Shell Beach was our next stop, in a very wealthy area of Sydney; we walked down a stone easement, well-used and delightfully peppered with the peach-golden sand. Huge, beautiful mansions look over a quiet, golden and blue beach. Young and golden people sat on the sand with food-call numbers from the Yacht Club; they held wine glasses lightly, easily, their WASPish look strangely juxtaposed with the look of tribal dancers given by the whiteness of sunscreen smeared all over their faces. We swam for a bit and then tried to get home, but I got lost, because the gps is working in km and meters, and I get very mixed up when I'm told to do something in 50 meters. I was cussing in an Australian accent at Luckis. The spatial sense takes awhile, and so many things are simply backwards from what I'm used to; I still feel like my eyes are crossed sometimes.

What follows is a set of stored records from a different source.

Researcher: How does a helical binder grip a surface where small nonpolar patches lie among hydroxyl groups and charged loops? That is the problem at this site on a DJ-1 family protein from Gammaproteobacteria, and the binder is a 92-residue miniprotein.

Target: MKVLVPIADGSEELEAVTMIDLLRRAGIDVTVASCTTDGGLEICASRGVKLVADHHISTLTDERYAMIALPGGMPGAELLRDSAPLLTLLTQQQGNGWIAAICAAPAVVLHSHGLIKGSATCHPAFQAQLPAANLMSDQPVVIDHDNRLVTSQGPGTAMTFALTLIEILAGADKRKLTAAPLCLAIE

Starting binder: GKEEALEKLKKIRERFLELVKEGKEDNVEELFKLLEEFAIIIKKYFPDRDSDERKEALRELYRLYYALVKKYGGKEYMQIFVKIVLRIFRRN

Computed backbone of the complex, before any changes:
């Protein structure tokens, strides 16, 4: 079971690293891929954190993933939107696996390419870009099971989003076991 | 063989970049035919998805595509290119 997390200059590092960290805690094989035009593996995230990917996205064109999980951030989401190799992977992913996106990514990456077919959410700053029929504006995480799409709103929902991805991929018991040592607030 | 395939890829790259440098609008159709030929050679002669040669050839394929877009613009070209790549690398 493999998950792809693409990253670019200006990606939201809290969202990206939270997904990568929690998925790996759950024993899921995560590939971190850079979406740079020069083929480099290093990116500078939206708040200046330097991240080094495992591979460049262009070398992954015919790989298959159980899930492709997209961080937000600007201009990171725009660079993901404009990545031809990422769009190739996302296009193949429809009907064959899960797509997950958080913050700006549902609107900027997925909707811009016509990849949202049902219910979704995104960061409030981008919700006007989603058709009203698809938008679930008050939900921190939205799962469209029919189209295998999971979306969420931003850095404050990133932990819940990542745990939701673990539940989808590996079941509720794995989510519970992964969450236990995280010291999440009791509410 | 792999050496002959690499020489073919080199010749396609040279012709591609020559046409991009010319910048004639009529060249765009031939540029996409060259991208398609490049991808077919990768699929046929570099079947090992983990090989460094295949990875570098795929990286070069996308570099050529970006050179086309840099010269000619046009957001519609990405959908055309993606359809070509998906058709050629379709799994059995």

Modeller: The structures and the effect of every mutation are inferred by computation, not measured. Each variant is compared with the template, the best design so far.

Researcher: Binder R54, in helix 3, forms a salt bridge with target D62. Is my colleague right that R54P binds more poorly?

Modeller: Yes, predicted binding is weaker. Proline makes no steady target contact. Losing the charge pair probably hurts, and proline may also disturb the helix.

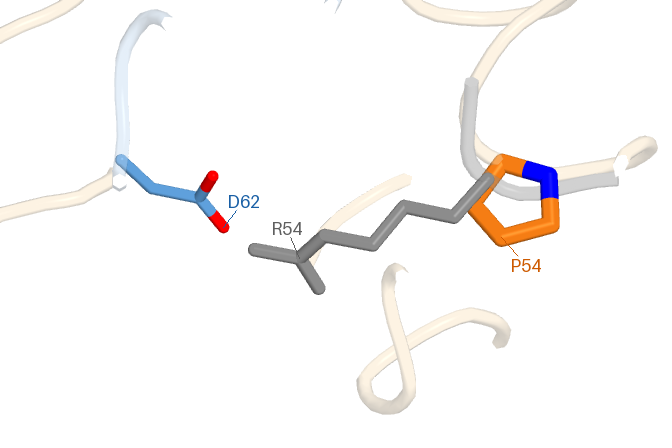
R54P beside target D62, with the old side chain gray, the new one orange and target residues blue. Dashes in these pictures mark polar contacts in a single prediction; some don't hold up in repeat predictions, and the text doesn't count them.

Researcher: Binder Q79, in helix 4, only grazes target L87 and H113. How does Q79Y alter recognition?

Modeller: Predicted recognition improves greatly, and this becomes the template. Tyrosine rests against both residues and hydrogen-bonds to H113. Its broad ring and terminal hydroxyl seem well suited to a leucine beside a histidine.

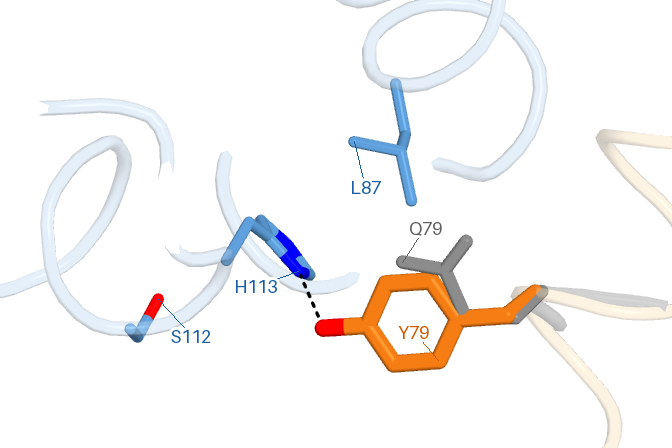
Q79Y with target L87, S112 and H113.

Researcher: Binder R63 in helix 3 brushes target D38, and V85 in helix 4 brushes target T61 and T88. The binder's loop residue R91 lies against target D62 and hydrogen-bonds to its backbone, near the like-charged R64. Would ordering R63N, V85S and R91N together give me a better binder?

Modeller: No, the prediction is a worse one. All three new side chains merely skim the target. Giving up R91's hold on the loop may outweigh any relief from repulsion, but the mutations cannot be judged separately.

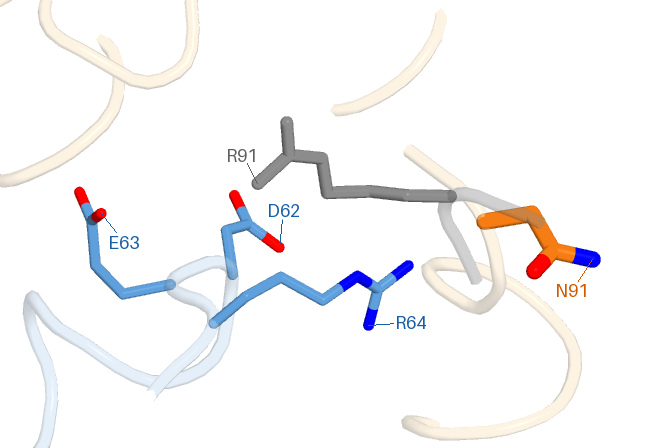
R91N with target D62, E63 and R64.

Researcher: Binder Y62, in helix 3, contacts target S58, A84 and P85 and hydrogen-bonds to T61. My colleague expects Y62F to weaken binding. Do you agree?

Tomorrow back to Dimmey's for more cheap home goods, I guess. It is fun--and a little firghtening--to have a store clerk ask, "Do you need another trolley?" Thaddeus has his first meeting as Dean tomorrow.

I'm going to go to bed early. It has been one of the most full weeks in my entire 45 years--being the parent on an international move is one hefty job. Before, it was always my parents doing the nitty gritties; I wonder now how they did it all and in different languages. I wonder how they got through the first week in Afghanistan, with no running water, no telephones, no car, and no money. And my mother was pregnant with my older sister. It makes me see them in a different light, makes me proud of them...like Macquarie, what made them do it? Perhaps some people really do live by service and they think the hardship worth it. Most of the time, I'm too cynical to really believe in that, but my parents have always seemed more good, more innocent, more honorable than anyone else. I know enough now of life, of family, to know what a blessing that has been: to honor your parents, parents who, although nowhere near perfect, have made it easy for you to honor them.

As I morph back into the present from 1966 Kabul, from that image of my twenty-four year old pregnant mother in a burquah at the Kabul airport, I think, "What am I doing here?" A vacation for three years? Just the adventure? No. That would not be enough. The service for a Christian institution is one thing that can keep you going; the hope of seeing Christ in the eyes of a young person is the only thing deep enough for the uprooting to be worth it. I hope we can be means for that to happen here, and I hope we don't screw it up.